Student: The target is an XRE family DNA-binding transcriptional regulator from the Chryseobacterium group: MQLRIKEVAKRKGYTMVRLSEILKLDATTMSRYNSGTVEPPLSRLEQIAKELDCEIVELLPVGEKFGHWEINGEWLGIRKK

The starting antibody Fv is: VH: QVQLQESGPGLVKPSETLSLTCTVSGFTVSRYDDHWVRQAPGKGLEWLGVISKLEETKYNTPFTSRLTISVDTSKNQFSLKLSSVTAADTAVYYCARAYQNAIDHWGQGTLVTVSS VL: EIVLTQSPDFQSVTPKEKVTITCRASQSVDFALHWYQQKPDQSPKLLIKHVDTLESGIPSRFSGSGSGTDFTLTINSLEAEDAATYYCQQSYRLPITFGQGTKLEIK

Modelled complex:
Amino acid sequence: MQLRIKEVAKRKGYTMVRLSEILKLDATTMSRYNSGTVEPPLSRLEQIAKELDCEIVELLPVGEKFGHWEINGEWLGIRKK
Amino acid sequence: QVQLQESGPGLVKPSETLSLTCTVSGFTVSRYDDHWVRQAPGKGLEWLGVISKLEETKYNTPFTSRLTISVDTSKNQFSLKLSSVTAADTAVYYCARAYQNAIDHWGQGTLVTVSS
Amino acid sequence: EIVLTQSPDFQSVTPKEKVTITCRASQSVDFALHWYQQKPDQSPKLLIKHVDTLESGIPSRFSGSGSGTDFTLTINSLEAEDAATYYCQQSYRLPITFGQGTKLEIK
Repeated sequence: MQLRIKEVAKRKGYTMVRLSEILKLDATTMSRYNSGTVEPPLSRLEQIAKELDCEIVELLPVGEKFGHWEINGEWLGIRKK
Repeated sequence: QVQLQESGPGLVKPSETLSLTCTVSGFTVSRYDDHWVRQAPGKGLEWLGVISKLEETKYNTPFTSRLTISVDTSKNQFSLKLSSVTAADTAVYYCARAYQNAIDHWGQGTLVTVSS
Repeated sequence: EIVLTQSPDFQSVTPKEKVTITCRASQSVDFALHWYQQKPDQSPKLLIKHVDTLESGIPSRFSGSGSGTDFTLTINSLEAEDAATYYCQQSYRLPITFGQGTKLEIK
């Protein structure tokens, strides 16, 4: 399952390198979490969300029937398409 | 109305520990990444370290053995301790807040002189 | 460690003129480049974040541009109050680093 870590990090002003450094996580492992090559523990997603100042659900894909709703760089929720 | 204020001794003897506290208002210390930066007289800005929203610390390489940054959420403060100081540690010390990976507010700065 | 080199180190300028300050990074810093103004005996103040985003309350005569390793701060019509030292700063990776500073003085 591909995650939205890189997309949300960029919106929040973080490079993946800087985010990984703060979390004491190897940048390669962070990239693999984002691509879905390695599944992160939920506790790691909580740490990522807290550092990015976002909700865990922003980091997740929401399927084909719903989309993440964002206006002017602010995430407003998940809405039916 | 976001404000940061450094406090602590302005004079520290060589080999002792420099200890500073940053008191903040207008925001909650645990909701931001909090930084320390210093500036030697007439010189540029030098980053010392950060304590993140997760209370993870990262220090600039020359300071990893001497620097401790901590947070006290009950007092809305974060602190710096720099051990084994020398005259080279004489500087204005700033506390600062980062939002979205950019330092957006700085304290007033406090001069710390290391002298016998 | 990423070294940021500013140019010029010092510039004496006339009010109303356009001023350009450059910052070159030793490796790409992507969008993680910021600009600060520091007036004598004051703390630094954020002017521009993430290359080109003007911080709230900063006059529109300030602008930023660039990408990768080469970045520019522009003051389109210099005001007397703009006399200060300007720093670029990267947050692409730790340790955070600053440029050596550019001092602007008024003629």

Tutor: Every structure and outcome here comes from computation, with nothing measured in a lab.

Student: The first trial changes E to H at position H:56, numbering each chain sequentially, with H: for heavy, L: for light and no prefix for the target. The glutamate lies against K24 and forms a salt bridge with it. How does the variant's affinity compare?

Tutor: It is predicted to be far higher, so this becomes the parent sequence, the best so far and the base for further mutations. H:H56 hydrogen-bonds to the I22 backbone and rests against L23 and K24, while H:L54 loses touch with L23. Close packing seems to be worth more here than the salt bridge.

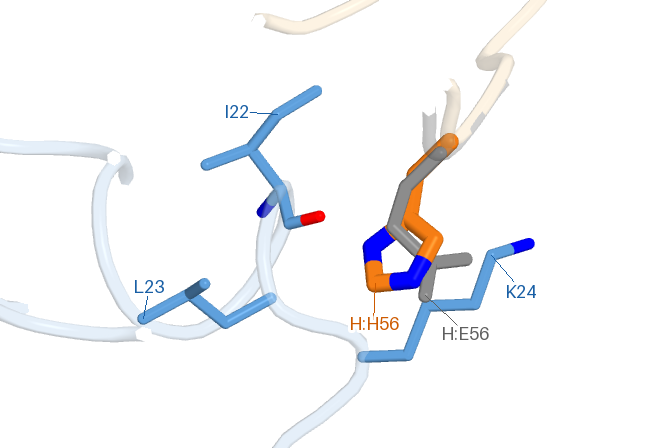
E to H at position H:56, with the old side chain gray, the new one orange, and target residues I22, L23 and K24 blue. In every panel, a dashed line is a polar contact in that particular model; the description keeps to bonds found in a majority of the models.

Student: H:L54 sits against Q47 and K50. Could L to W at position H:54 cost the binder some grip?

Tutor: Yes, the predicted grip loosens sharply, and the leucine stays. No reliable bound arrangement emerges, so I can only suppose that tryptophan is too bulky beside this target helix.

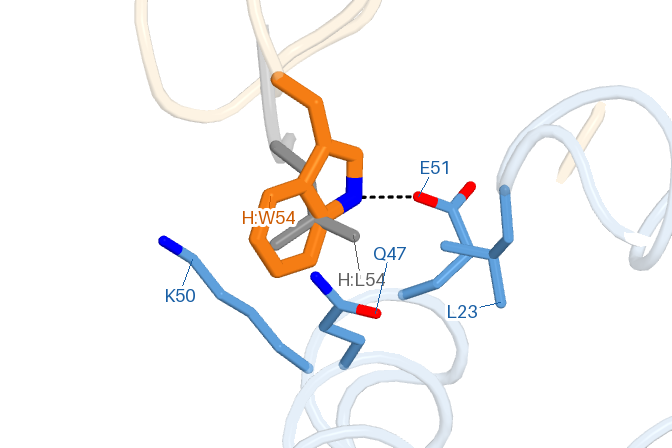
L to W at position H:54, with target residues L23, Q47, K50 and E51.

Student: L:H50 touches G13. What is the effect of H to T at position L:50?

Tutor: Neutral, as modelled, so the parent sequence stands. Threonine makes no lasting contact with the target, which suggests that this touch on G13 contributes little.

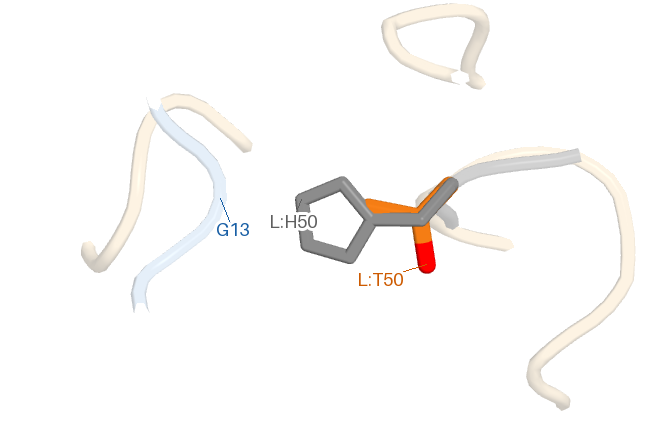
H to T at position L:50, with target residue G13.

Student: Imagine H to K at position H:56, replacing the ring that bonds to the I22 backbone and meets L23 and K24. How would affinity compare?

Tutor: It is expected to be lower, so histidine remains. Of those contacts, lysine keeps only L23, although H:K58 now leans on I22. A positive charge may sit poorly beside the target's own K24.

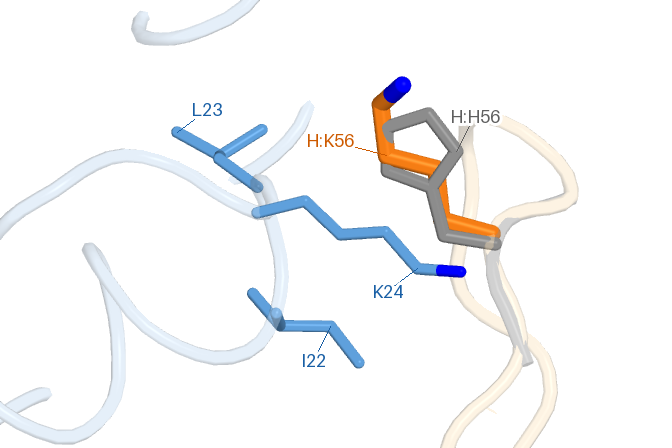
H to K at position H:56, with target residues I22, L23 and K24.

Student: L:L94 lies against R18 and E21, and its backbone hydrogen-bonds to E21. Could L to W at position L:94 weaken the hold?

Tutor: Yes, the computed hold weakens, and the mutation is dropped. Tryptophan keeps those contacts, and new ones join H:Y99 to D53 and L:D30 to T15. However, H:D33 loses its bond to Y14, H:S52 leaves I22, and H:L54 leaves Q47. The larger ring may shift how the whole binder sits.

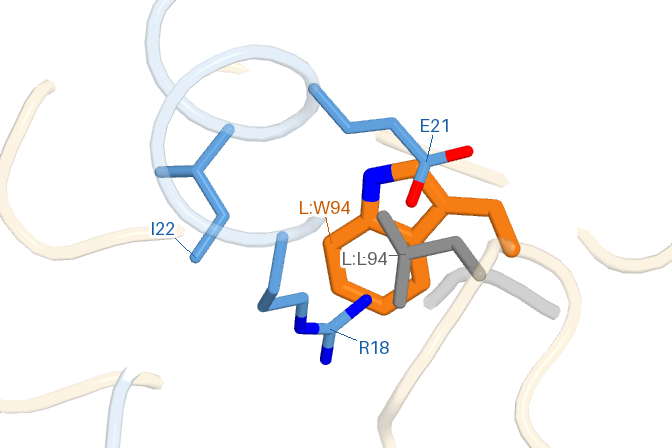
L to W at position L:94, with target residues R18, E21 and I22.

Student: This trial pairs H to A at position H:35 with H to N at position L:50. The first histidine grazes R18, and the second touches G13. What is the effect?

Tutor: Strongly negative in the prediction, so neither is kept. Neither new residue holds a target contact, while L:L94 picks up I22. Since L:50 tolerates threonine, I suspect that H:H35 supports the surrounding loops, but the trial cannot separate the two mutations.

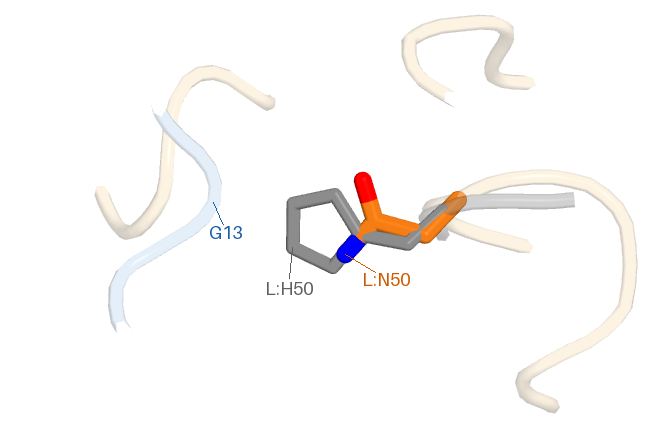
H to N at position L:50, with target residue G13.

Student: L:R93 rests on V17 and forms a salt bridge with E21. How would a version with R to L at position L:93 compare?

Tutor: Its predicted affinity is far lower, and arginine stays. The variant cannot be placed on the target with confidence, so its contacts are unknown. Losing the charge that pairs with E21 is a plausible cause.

# # # # #

→ What to do
In the listing above, find the line containing "Student: L:H50 touches" and the line containing "H to K at position H:56, with", then output those two lines and everything between them exactly as written, without the images.

→ Task response
Student: L:H50 touches G13. What is the effect of H to T at position L:50?

Tutor: Neutral, as modelled, so the parent sequence stands. Threonine makes no lasting contact with the target, which suggests that this touch on G13 contributes little.

H to T at position L:50, with target residue G13.

Student: Imagine H to K at position H:56, replacing the ring that bonds to the I22 backbone and meets L23 and K24. How would affinity compare?

Tutor: It is expected to be lower, so histidine remains. Of those contacts, lysine keeps only L23, although H:K58 now leans on I22. A positive charge may sit poorly beside the target's own K24.

H to K at position H:56, with target residues I22, L23 and K24.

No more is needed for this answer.